╭──

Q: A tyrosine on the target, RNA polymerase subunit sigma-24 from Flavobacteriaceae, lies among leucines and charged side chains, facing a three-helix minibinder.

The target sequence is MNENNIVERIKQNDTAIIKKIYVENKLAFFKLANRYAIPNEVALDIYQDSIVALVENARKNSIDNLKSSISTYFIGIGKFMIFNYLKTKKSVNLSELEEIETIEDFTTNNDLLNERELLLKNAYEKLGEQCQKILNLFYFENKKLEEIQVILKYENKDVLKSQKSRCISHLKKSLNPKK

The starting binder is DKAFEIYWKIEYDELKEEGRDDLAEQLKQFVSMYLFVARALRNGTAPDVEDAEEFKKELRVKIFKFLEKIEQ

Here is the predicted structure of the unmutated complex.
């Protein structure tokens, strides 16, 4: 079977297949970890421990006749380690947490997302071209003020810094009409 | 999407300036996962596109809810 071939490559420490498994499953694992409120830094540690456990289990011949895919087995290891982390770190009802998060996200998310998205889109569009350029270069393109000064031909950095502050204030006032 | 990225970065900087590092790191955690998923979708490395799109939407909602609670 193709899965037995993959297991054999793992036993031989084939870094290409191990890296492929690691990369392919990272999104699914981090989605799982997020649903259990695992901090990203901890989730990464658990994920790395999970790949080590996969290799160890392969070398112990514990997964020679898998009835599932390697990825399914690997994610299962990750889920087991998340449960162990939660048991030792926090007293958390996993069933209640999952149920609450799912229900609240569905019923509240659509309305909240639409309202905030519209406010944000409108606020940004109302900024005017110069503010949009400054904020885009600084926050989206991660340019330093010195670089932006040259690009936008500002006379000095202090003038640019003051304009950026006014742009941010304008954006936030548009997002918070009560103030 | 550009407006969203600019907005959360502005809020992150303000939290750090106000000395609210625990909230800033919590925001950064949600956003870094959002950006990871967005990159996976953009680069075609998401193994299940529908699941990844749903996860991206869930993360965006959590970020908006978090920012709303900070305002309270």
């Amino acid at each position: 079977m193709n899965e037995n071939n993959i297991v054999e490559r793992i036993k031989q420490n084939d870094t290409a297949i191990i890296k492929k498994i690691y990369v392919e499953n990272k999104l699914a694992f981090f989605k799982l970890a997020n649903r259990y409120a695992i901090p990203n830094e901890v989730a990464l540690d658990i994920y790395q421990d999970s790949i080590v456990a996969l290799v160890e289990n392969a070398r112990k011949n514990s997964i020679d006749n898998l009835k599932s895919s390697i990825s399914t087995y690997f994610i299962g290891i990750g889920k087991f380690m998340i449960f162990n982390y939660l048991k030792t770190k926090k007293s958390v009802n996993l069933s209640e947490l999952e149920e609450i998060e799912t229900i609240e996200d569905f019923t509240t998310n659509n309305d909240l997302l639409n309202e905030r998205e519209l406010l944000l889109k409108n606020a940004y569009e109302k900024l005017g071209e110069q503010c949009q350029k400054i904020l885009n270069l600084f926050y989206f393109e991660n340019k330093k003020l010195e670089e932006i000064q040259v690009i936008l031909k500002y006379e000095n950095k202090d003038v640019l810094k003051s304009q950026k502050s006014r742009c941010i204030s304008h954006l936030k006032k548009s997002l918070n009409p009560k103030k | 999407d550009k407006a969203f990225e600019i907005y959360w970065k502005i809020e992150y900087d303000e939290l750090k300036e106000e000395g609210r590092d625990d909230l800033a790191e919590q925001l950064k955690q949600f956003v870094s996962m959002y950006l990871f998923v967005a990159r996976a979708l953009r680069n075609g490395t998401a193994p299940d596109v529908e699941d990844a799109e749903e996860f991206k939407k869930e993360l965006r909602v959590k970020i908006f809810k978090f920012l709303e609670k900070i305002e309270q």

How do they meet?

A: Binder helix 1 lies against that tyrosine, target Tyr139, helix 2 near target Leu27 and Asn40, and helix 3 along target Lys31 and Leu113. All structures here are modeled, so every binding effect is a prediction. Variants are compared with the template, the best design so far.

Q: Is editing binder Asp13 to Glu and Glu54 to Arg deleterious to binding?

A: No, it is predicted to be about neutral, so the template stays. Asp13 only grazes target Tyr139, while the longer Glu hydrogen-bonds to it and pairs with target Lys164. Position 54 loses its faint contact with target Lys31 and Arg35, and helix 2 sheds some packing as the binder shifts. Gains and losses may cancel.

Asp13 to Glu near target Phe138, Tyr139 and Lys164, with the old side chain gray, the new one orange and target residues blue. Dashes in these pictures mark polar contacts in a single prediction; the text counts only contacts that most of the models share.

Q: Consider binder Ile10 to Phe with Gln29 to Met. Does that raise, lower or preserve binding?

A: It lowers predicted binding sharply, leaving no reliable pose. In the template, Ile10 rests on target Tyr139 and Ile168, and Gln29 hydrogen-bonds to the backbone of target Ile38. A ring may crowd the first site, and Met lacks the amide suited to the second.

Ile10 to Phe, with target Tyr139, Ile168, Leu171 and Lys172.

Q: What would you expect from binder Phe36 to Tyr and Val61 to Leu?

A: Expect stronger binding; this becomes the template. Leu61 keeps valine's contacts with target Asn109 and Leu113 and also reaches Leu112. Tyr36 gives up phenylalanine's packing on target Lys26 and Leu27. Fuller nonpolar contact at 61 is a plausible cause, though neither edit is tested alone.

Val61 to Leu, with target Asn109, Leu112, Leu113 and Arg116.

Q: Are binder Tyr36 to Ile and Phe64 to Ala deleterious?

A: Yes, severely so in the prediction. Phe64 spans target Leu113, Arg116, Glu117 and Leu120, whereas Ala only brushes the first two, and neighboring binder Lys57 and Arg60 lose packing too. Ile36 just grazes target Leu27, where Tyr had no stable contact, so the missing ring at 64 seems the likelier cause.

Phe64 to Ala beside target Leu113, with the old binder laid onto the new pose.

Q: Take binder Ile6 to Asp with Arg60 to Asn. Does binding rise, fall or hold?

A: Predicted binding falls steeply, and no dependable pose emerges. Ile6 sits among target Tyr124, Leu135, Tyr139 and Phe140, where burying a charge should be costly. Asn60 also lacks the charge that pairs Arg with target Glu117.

╰──

▶ Assigned task: All of the records above should be transcribed exactly.

▶ Answer area:
Q: A tyrosine on the target, RNA polymerase subunit sigma-24 from Flavobacteriaceae, lies among leucines and charged side chains, facing a three-helix minibinder.

The target sequence is MNENNIVERIKQNDTAIIKKIYVENKLAFFKLANRYAIPNEVALDIYQDSIVALVENARKNSIDNLKSSISTYFIGIGKFMIFNYLKTKKSVNLSELEEIETIEDFTTNNDLLNERELLLKNAYEKLGEQCQKILNLFYFENKKLEEIQVILKYENKDVLKSQKSRCISHLKKSLNPKK

The starting binder is DKAFEIYWKIEYDELKEEGRDDLAEQLKQFVSMYLFVARALRNGTAPDVEDAEEFKKELRVKIFKFLEKIEQ

Here is the predicted structure of the unmutated complex.
């Protein structure tokens, strides 16, 4: 079977297949970890421990006749380690947490997302071209003020810094009409 | 999407300036996962596109809810 071939490559420490498994499953694992409120830094540690456990289990011949895919087995290891982390770190009802998060996200998310998205889109569009350029270069393109000064031909950095502050204030006032 | 990225970065900087590092790191955690998923979708490395799109939407909602609670 193709899965037995993959297991054999793992036993031989084939870094290409191990890296492929690691990369392919990272999104699914981090989605799982997020649903259990695992901090990203901890989730990464658990994920790395999970790949080590996969290799160890392969070398112990514990997964020679898998009835599932390697990825399914690997994610299962990750889920087991998340449960162990939660048991030792926090007293958390996993069933209640999952149920609450799912229900609240569905019923509240659509309305909240639409309202905030519209406010944000409108606020940004109302900024005017110069503010949009400054904020885009600084926050989206991660340019330093010195670089932006040259690009936008500002006379000095202090003038640019003051304009950026006014742009941010304008954006936030548009997002918070009560103030 | 550009407006969203600019907005959360502005809020992150303000939290750090106000000395609210625990909230800033919590925001950064949600956003870094959002950006990871967005990159996976953009680069075609998401193994299940529908699941990844749903996860991206869930993360965006959590970020908006978090920012709303900070305002309270």
């Amino acid at each position: 079977m193709n899965e037995n071939n993959i297991v054999e490559r793992i036993k031989q420490n084939d870094t290409a297949i191990i890296k492929k498994i690691y990369v392919e499953n990272k999104l699914a694992f981090f989605k799982l970890a997020n649903r259990y409120a695992i901090p990203n830094e901890v989730a990464l540690d658990i994920y790395q421990d999970s790949i080590v456990a996969l290799v160890e289990n392969a070398r112990k011949n514990s997964i020679d006749n898998l009835k599932s895919s390697i990825s399914t087995y690997f994610i299962g290891i990750g889920k087991f380690m998340i449960f162990n982390y939660l048991k030792t770190k926090k007293s958390v009802n996993l069933s209640e947490l999952e149920e609450i998060e799912t229900i609240e996200d569905f019923t509240t998310n659509n309305d909240l997302l639409n309202e905030r998205e519209l406010l944000l889109k409108n606020a940004y569009e109302k900024l005017g071209e110069q503010c949009q350029k400054i904020l885009n270069l600084f926050y989206f393109e991660n340019k330093k003020l010195e670089e932006i000064q040259v690009i936008l031909k500002y006379e000095n950095k202090d003038v640019l810094k003051s304009q950026k502050s006014r742009c941010i204030s304008h954006l936030k006032k548009s997002l918070n009409p009560k103030k | 999407d550009k407006a969203f990225e600019i907005y959360w970065k502005i809020e992150y900087d303000e939290l750090k300036e106000e000395g609210r590092d625990d909230l800033a790191e919590q925001l950064k955690q949600f956003v870094s996962m959002y950006l990871f998923v967005a990159r996976a979708l953009r680069n075609g490395t998401a193994p299940d596109v529908e699941d990844a799109e749903e996860f991206k939407k869930e993360l965006r909602v959590k970020i908006f809810k978090f920012l709303e609670k900070i305002e309270q």

How do they meet?

A: Binder helix 1 lies against that tyrosine, target Tyr139, helix 2 near target Leu27 and Asn40, and helix 3 along target Lys31 and Leu113. All structures here are modeled, so every binding effect is a prediction. Variants are compared with the template, the best design so far.

Q: Is editing binder Asp13 to Glu and Glu54 to Arg deleterious to binding?

A: No, it is predicted to be about neutral, so the template stays. Asp13 only grazes target Tyr139, while the longer Glu hydrogen-bonds to it and pairs with target Lys164. Position 54 loses its faint contact with target Lys31 and Arg35, and helix 2 sheds some packing as the binder shifts. Gains and losses may cancel.

Asp13 to Glu near target Phe138, Tyr139 and Lys164, with the old side chain gray, the new one orange and target residues blue. Dashes in these pictures mark polar contacts in a single prediction; the text counts only contacts that most of the models share.

Q: Consider binder Ile10 to Phe with Gln29 to Met. Does that raise, lower or preserve binding?

A: It lowers predicted binding sharply, leaving no reliable pose. In the template, Ile10 rests on target Tyr139 and Ile168, and Gln29 hydrogen-bonds to the backbone of target Ile38. A ring may crowd the first site, and Met lacks the amide suited to the second.

Ile10 to Phe, with target Tyr139, Ile168, Leu171 and Lys172.

Q: What would you expect from binder Phe36 to Tyr and Val61 to Leu?

A: Expect stronger binding; this becomes the template. Leu61 keeps valine's contacts with target Asn109 and Leu113 and also reaches Leu112. Tyr36 gives up phenylalanine's packing on target Lys26 and Leu27. Fuller nonpolar contact at 61 is a plausible cause, though neither edit is tested alone.

Val61 to Leu, with target Asn109, Leu112, Leu113 and Arg116.

Q: Are binder Tyr36 to Ile and Phe64 to Ala deleterious?

A: Yes, severely so in the prediction. Phe64 spans target Leu113, Arg116, Glu117 and Leu120, whereas Ala only brushes the first two, and neighboring binder Lys57 and Arg60 lose packing too. Ile36 just grazes target Leu27, where Tyr had no stable contact, so the missing ring at 64 seems the likelier cause.

Phe64 to Ala beside target Leu113, with the old binder laid onto the new pose.

Q: Take binder Ile6 to Asp with Arg60 to Asn. Does binding rise, fall or hold?

A: Predicted binding falls steeply, and no dependable pose emerges. Ile6 sits among target Tyr124, Leu135, Tyr139 and Phe140, where burying a charge should be costly. Asn60 also lacks the charge that pairs Arg with target Glu117.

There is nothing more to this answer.